Nursing Best Practice Guidelines

Background
  • Leg ulcer disease is typically cyclical and chronic, with periods of healing followed by recurrence.
  • Leg ulcers are a major cause of morbidity, suffering and high health service costs. 
  • The negative impact on the sufferer’s quality of life is significant, as individuals may experience mobility loss, chronic pain, fear, anger, depression, and social isolation (Phillips, Stanton, Provan & Lew, 1994; Pieper, Szczepaniak & Templin, 2000; Price & Harding, 1996).
  • A one-month prevalence study in one large Canadian region found a prevalence rate of 1.8 per 1,000 for the population over the age of 25 (Harrison, Graham, Friedberg, Lorimer & Vandervelde-Coke, 2001).

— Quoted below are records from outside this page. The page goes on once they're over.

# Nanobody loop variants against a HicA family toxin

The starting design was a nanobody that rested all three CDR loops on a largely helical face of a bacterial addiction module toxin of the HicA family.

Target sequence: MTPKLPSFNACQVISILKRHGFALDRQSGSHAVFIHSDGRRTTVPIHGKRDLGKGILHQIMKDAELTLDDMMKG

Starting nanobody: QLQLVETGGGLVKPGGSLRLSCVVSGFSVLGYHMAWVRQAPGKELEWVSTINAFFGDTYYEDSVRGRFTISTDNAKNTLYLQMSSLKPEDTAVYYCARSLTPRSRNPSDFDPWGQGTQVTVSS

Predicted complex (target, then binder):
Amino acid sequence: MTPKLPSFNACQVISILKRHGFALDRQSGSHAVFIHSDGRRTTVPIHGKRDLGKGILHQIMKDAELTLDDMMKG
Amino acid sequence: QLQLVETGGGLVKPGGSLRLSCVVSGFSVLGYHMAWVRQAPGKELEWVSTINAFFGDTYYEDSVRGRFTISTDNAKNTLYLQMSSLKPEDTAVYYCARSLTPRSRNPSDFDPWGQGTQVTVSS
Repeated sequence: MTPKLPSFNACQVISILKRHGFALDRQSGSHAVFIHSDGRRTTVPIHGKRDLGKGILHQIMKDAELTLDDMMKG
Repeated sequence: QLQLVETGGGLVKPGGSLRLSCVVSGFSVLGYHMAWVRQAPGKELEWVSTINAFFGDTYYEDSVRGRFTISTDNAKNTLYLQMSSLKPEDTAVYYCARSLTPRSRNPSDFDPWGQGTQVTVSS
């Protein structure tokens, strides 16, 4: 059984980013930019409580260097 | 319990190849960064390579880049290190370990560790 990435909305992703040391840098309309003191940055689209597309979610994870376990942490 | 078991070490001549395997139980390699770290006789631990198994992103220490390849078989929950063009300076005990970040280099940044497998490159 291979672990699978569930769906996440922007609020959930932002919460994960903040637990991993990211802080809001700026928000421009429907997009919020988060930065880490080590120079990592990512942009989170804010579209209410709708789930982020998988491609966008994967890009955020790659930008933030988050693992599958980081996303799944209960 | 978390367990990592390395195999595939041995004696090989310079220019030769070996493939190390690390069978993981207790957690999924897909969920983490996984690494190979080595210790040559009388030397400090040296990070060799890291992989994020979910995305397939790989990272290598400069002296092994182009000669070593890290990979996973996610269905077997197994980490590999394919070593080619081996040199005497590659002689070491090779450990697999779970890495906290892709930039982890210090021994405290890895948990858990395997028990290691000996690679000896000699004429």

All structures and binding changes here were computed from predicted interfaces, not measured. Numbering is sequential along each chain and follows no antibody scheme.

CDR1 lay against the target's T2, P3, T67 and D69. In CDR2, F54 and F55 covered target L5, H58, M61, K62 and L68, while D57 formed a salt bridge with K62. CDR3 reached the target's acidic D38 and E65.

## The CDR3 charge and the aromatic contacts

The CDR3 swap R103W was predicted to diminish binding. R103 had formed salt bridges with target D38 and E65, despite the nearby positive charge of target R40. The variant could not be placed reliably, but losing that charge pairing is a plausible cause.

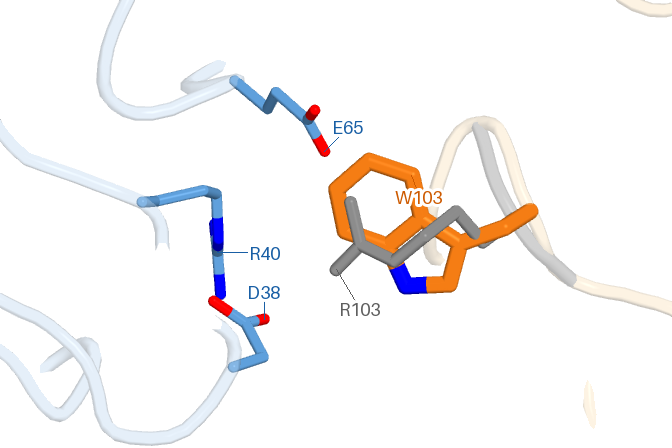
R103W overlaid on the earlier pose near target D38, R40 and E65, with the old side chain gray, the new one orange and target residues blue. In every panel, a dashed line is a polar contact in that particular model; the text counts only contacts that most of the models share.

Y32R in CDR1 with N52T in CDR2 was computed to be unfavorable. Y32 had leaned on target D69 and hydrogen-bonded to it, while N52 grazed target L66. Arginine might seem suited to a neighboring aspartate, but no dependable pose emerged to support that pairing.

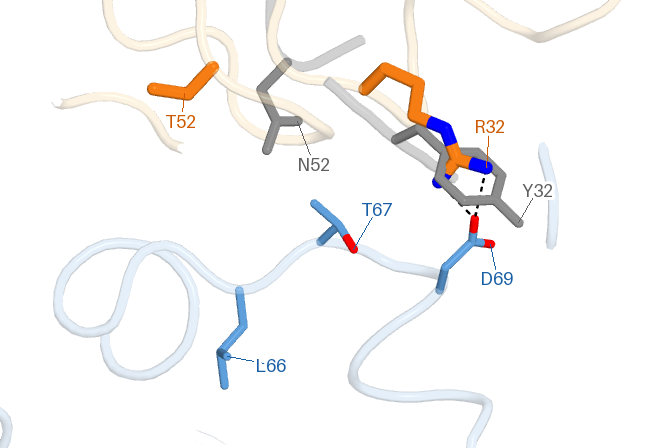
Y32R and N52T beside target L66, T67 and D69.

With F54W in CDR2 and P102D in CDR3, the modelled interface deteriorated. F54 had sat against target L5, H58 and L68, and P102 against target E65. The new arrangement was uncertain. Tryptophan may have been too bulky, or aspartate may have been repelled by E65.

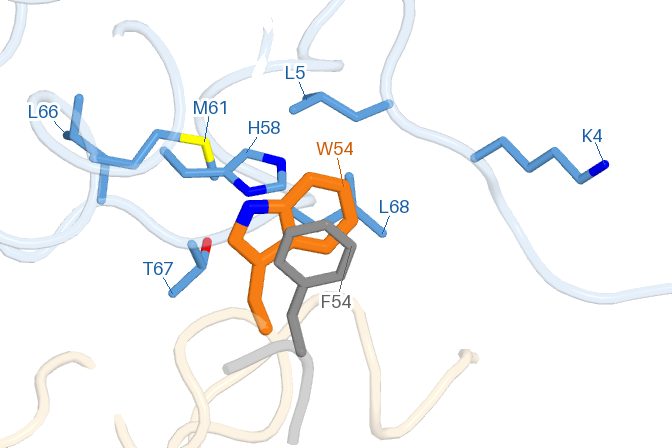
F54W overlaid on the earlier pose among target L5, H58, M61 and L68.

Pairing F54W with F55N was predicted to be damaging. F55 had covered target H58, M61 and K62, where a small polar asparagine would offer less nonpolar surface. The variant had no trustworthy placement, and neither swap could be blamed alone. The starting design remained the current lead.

  • The care of this population is compounded by the fact that the condition is highly associated with age, with the prevalence rate reported in the 2 percent range for those over age 65 (Callam et al., 1985; Cornwall et al., 1986).
  • Reports on the percentage of lower limb ulcerations that result predominantly from a venous etiology range from 37 to 62 percent (Baker et al., 1991; Callam et al., 1985; Cornwall et al., 1986; Nelzen, Bergquist, Lindhagen & Halbrook, 1991; Nelzen et al., 1995).
  • Some studies found venous leg ulcers had a longer duration and a higher recurrence rate than those of a non-venous etiology (Baker et al., 1991; Nelzen et al., 1995).
  • Surveys have shown wide variation in the clinical management of leg ulcers. Numerous types of wound dressings, bandages and stocking are used in the treatment and prevention of recurrence (Lees & Lambert, 1992; Stevens, Franks & Harrington, 1997).
  • As the prevalence of leg ulcers increases with age, the swell in the elderly population with the advance of the “boomer” generation, and an anticipated increment in longevity will result in higher resource demand for community leg ulcer care.